Gene‐edited GMEC inhibits PANoptosis activation by high expression of LYZ. a) Primary GMEC and gene‐edited GMEC were treated with 5 µg mL⁻¹ LPS and 10 µg mL⁻¹ LPS for 12 h, and then the culture medium was replaced for 12 h to detect the protein expression levels of GSDMD, NLRP3, Caspase 1, Cle‐Caspase 1, ASC, Caspase 8, Cle‐Caspase 8, Bcl2, Caspase 3, p‐RIPK3, t‐RIPK3, p‐MLKL and t‐MLKL. b) The protein expression of NLRP3 in GMEC was detected by IF. Scale bar: 50 µm. c) The protein expression of NLRP3 in GMEC organoids was detected by IF. Scale bar: 100 µm. d) Primary GMEC and gene‐edited GMEC were treated with 5 µg mL⁻¹ LPS and 10 µg mL⁻¹ LPS for 12 h, and then the culture medium was replaced for 12 h to detect the proportion of apoptosis and necrosis (n = 3 per group).
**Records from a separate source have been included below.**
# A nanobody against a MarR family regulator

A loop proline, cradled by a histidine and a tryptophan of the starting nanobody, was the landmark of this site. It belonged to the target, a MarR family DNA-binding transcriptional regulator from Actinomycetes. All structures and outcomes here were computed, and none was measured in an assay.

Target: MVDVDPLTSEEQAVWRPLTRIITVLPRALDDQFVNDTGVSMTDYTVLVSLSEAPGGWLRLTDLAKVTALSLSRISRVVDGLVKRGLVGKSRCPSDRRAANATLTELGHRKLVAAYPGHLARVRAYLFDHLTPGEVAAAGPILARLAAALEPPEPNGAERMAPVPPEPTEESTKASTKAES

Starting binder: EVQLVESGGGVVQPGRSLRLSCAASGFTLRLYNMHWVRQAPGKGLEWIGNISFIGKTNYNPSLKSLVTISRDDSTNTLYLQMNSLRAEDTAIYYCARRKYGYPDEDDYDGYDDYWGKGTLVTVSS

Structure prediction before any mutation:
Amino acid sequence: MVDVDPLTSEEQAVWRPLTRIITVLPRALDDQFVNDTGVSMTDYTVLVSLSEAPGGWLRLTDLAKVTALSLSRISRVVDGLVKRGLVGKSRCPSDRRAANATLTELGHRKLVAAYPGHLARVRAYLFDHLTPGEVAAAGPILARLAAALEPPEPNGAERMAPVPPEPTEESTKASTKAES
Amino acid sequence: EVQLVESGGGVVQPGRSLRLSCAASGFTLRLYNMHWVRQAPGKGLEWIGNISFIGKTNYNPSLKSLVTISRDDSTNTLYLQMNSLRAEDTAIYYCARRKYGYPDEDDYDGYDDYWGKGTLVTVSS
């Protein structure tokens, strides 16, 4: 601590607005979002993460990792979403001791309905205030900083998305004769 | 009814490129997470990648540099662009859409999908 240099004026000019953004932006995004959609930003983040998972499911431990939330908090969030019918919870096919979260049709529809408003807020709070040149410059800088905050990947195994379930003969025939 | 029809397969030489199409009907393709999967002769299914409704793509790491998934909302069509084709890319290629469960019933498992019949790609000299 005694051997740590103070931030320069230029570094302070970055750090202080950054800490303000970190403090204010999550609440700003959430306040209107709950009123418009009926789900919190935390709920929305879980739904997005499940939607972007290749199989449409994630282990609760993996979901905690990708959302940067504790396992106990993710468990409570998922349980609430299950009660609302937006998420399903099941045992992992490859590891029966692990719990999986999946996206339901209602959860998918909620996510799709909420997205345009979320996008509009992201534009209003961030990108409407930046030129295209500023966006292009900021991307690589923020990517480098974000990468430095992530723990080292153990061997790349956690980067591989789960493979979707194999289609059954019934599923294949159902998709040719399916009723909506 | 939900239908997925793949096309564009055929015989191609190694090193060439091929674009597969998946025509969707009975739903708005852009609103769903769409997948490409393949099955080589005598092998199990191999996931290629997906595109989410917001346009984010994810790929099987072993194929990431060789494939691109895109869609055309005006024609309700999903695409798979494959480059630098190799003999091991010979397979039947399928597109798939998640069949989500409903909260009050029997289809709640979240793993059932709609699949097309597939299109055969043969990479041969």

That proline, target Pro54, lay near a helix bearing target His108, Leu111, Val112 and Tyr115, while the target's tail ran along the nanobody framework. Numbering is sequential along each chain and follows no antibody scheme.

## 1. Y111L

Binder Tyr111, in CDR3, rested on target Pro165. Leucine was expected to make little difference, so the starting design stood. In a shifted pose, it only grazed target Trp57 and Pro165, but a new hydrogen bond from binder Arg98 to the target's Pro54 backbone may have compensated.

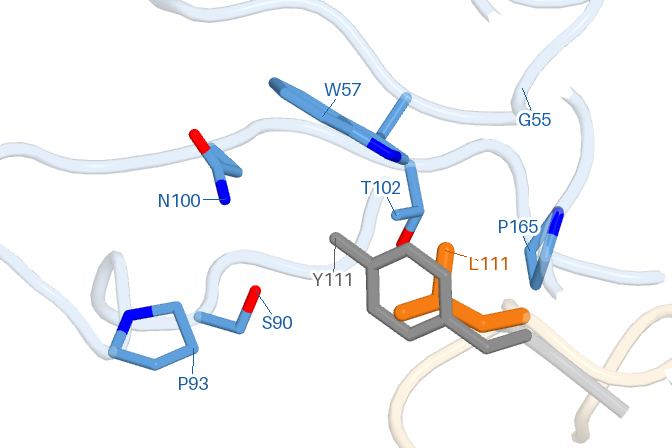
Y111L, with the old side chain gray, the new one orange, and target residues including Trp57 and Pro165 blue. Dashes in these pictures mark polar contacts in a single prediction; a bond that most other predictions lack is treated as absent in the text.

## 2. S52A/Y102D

Scale bar: 100 µm. e) Primary GMEC and gene‐edited GMEC were treated with 5 µg mL⁻¹ LPS and 10 µg mL⁻¹ LPS for 12 h, and then the culture medium was replaced for 12 h to detect apoptosis ratio (n = 3 per group). f) Under inflammatory conditions, primary GMEC were treated with Z‐VED, MCC950 and Nec‐1 inhibitors to inhibit the activation of PANoptosis and to detect the protein expression of ZO‐1 and Occludin.

Figure 9

A overview chart for mechanism of alleviating mastitis and BMB damage by GED goats with high expression of LYZ. a) According to the regulatory sequence gene editing breeding strategy proposed in this study, GED goats were created by targeted integration of IRS into the LYZ promoter region using the ISDar2‐TnpB system. b) Isolation of GMEC from GED goats for culture and establishment of GMEC organoids. c) E.coli infection of the mammary gland of GED goats increases LYZ expression, which inhibits the activation of PANoptosis, decreases SCC and proinflammatory factor expression in milk, and increases ZO‐1 and occludin expression, thereby alleviating mastitis severity and BMB damage. d) In vitro, a mastitis model was established by treating GMEC with LPS, and the TLR4/MyD88/NF‐κB signaling pathway was activated. e) When the TLR4/MyD88/NF‐κB signaling pathway is activated, a large amount of pro‐inflammatory factors are produced and secreted extracellularly. f) In an in vitro GMEC mastitis model, the PANoptosome can be activated. g) Under inflammatory conditions, IRS upregulates LYZ expression in gene‐edited GMEC. h) In an in vitro GMEC mastitis model, the PANoptosis can be activated. i) Activation of PANoptosis disrupts membrane integrity and permeability. j) Activation of PANoptosis results in the release of a large number of pro‐inflammatory factors. k) In an in vitro GMEC mastitis model, LYZ can exert an anti‐inflammatory role by regulating the expression of HMGB1.